Finding Your Way (Pathing)

Zen Digest

  • There is only one optimal path.
  • It may actually not be optimal to find the optimal path.
  • Having a methodology will keep you from going in circles.

The Whole Picture

There are no lack of quotes about how the journey is more important than the destination.  Life is the journey between the two fixed points of birth and death.  The true challenge lies in how to best get from point A to point B.  Whether it is an existential crisis, or a data-traversal problem, surprisingly the solutions and methodologies are extremely similar.

I was recently trying to solve a database issue where I had an extremely large volume of data that I needed to be able to sort through intelligently and quickly.  Thankfully for me, this is not a unique problem, and some of the best minds have been working on it since the dawn of computing.  A large portion of the issue was solved by creating a binary-tree index.  While those words may seem unrelated to you if you’re not familiar with databases, the concept is actually quite simple.  Data gets stored in a “tree” (it actually looks more like a triangle).  Whenever a new item is added, it compares itself to the top of the tree.  If it’s greater, it goes to the right, if less, it goes left until it finds and empty spot.  For a visual you can see below:

As you can see above, this allows you to store 25 items that are no more than 4 items away from the top.  So, if you wanted to find item 25, you only need to do 4 checks, instead of 25.  This snowballs quickly.  You can store over 1 million items while being only 20 away from the top, and over 1 billion items while only being 30 away from the top.

Without this tree (or index) you’d have to do 1 billion checks to find the item, but with it, only 30.  That’s efficiency.

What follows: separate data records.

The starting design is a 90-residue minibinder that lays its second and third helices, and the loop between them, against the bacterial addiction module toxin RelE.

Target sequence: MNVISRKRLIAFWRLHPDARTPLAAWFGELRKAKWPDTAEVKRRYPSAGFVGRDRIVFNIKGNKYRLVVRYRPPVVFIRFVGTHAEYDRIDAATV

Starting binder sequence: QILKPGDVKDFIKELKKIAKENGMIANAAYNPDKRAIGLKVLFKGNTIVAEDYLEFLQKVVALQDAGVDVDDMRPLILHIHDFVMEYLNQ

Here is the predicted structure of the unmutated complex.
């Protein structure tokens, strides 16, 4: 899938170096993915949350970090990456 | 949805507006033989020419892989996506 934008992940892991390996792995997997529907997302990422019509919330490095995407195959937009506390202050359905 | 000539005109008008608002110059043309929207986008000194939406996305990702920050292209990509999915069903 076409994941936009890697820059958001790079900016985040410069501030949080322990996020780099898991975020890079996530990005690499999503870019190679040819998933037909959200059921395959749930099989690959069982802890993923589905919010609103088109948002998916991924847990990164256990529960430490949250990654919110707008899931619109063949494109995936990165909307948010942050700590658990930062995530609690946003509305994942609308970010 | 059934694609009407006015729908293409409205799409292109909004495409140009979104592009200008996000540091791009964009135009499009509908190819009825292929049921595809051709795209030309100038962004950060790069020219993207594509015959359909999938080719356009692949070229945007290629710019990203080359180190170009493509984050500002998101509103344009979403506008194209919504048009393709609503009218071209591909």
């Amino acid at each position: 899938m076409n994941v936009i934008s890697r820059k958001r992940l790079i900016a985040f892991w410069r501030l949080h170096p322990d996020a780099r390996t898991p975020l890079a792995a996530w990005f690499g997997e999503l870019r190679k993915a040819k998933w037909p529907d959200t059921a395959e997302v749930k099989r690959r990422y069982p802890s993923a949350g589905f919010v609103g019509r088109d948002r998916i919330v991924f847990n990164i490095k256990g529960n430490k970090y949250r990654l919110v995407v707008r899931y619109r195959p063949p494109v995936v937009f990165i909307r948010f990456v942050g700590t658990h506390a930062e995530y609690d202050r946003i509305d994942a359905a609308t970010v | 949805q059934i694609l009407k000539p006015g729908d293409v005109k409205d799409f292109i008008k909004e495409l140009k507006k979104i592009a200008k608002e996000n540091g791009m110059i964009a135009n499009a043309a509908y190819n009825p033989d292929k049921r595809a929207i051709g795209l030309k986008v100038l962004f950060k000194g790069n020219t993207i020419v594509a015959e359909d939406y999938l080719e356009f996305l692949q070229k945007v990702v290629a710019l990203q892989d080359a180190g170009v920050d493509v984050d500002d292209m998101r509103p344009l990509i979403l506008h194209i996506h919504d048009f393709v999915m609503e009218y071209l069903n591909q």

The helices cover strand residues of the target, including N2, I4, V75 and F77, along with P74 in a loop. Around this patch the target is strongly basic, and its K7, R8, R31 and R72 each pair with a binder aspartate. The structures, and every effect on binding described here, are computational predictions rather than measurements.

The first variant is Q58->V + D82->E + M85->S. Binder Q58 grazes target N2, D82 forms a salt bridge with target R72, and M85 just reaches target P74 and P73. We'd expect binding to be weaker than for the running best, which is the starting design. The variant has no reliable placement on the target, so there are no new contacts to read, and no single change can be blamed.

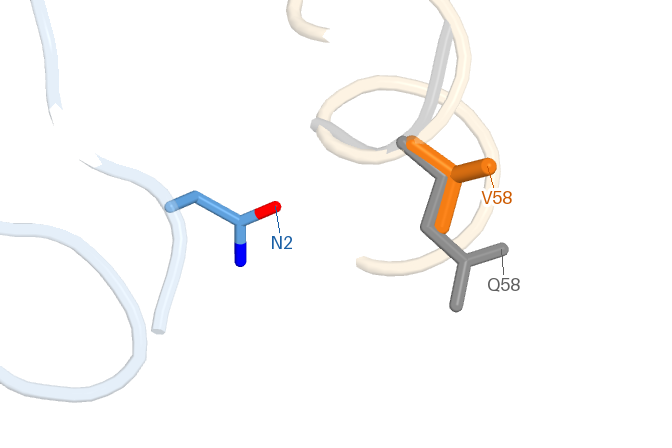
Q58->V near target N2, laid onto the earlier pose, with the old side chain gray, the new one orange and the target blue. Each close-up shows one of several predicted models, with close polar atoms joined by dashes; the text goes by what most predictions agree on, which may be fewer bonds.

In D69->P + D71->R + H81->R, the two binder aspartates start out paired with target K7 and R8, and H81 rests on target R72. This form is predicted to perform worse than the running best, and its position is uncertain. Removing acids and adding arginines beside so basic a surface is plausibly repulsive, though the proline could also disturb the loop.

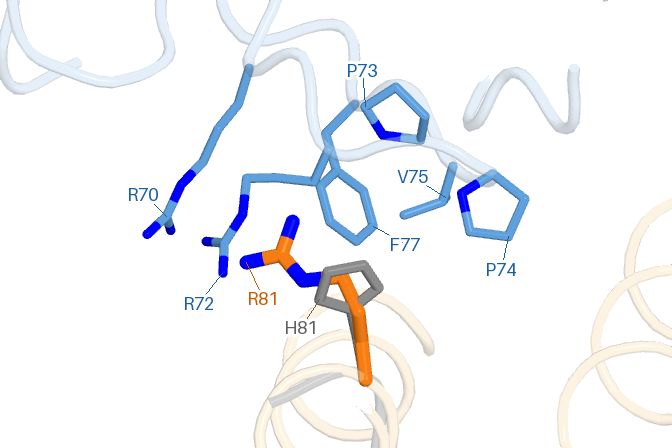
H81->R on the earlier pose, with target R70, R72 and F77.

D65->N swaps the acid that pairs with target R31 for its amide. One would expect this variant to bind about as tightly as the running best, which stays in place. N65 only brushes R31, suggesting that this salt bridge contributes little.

When it comes to data comparison, this is pretty much the de-facto standard and what enables websites and software to run as quickly as they can.

But what about complex problems

A binary tree is great when you can easily compare two items – is one greater or not – but when you get more complex, you need more complex methodologies.  Take for example driving directions.  You have to factor in things like traffic, distance, speed limit, traffic lights, etc.  At this point you also need to ask yourself – what is considered “best.”  For example, is it better to take the long-flat drive around a mountain (which is longer but safer) or to drive up and down the mountain, which is shorter but more dangerous and demanding on a car.  If it’s raining, you’ll probably want to drive around the mountain!

Some problems and ultimately get too complex to optimize.  In math, the shortest distance between two points is a straight line, but if an insurmountable object stands in our way, we must be quick to find a new route.  It is very possible to spend too much time at your starting point waiting to find the optimal route.  In these cases, it’s best to look for a good direction to start and begin your journey.  Once on your journey, give yourself checkpoints to recalculate the route and ensure you’re on the best path.

The Corn Maze Solution

There is a well known algorithm for solving basic mazes (an corn mazes).  You pick a side – left or right, and follow the wall.  It isn’t the most efficient but it is guaranteed to get you to the end.  It was favored by early computer scientists because its logic was simple and computationally inexpensive.